How are interval-training sessions designed?
Interval training can be personalized to the individual in almost every facet. The idea is to set up work to active-recovery ratios (work:active-recovery) in intervals of minutes.
For instance, let’s say you usually train comfortably at 6 mph on the treadmill. So, after your warm up and a few minutes at 6 mph, you sprint for one minute at 7.5 mph and then jog again at 6 mph for three minutes (1:3 ratio: a total of four minutes). You continue these intervals for your entire workout and then cool down for about five minutes.
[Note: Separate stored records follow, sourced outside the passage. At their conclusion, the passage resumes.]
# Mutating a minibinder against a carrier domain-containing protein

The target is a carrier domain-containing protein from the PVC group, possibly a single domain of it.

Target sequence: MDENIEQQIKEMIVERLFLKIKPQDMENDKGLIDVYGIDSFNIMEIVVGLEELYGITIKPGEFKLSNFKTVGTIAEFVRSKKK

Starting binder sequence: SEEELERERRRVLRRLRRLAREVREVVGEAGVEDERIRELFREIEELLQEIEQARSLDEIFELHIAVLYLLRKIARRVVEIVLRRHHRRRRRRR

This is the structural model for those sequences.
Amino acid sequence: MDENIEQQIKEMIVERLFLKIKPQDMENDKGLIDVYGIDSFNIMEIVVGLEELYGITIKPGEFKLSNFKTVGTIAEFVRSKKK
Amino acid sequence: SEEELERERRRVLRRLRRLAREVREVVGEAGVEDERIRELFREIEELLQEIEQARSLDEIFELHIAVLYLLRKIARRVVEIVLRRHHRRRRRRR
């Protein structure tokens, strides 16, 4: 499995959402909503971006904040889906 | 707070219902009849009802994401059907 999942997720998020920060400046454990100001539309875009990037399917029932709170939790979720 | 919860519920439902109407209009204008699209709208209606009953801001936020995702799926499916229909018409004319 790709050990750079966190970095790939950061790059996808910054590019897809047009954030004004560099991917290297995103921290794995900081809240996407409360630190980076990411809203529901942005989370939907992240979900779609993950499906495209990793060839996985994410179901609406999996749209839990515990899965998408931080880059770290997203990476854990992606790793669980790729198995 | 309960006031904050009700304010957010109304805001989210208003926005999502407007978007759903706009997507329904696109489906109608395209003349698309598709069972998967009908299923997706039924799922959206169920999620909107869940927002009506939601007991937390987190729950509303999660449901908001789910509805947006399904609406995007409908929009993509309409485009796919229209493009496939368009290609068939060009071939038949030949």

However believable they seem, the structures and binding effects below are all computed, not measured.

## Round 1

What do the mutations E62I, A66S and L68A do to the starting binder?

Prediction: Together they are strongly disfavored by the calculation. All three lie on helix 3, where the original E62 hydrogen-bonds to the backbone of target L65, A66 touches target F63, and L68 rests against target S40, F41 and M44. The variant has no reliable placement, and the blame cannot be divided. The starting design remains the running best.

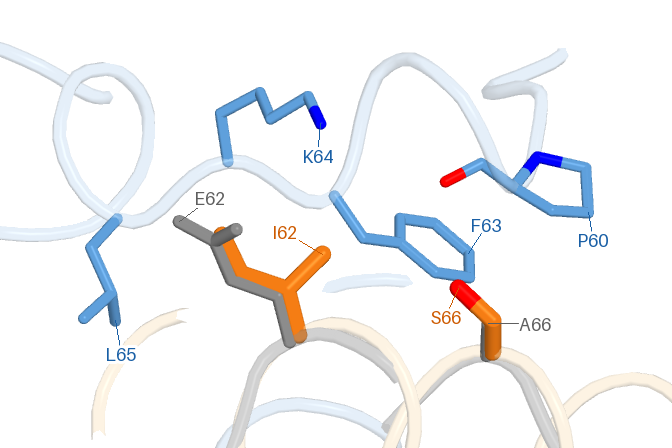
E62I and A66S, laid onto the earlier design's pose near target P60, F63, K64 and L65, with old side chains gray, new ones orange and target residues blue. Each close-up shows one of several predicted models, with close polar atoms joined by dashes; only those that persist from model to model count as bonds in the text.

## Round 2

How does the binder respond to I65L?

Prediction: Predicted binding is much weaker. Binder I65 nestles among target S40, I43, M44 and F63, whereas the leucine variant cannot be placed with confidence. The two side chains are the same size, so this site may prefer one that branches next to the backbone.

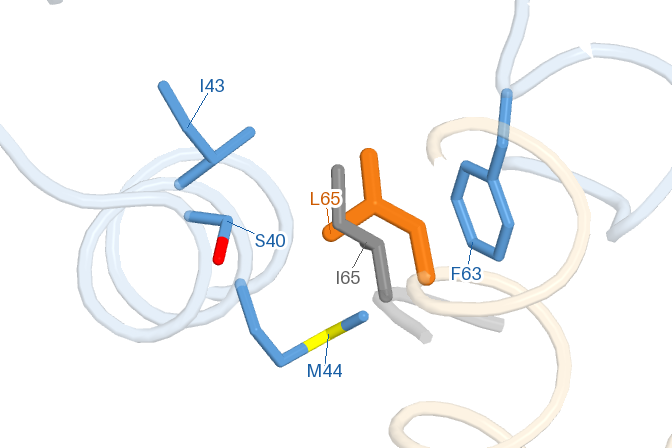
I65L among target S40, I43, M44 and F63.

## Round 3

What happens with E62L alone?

How do I determine how hard to work?
Heart rate is a good indicator of how hard you’re working, and it’s easy to measure, so it’s an ideal method for setting up and monitoring intervals. Here’s an example. Say your heart rate is 70% of your predicted maximum when you jog at 6 mph. After you warm up and spend a few minutes at that pace, you increase the speed for your work interval to 7 mph, which might be 85% or even 90% of heart rate max, and then you cut back on the speed to 6 mph at a heart rate of 70% of max for your active-recovery.
Below is a sample 28-minute interval workout (excluding warm-up and cooldown). Keep in mind that you can spend the entire workout doing them or vary it and do just some of the work intervals, and note that the time of each interval in this example always adds up to four minutes.
Sample HIIT Workout
- Warm-up: five minutes at 5-6 mph
- Interval 1: three minutes at 6 mph (70% of max heart rate)
- Interval 2: one minute at 7 mph (80% of max heart rate)
- Interval 3: three minutes at 6 mph
- Interval 4: one minute at 7 mph
- Interval 5: three minutes at 6 mph
- Interval 6 – harder: one minute at 7.5 mph (85% of max heart rate)
- Interval 7: three minutes at 6 mph
- Interval 8: one minute at 7.5 mph
- Interval 9: three minutes at 6 mph
- Interval 10: one minute 7.5 mph
- Interval 11: three minutes at 6 mph
- Interval 12: one minute 7.5 mph
- Interval 13: three minutes at 6 mph
- Interval 14: last push — one minute at 8 mph (90% of heart rate max)
- Cool down: five minutes at 5-6 mph, then walk
Some athletes train as high as 100% of heart rate maximum. We don’t recommend that beginners go above 85%-90%, and 1:3 work:active-recovery ratios are the standard starting point. Remember to stay well-hydrated during the entire exercise.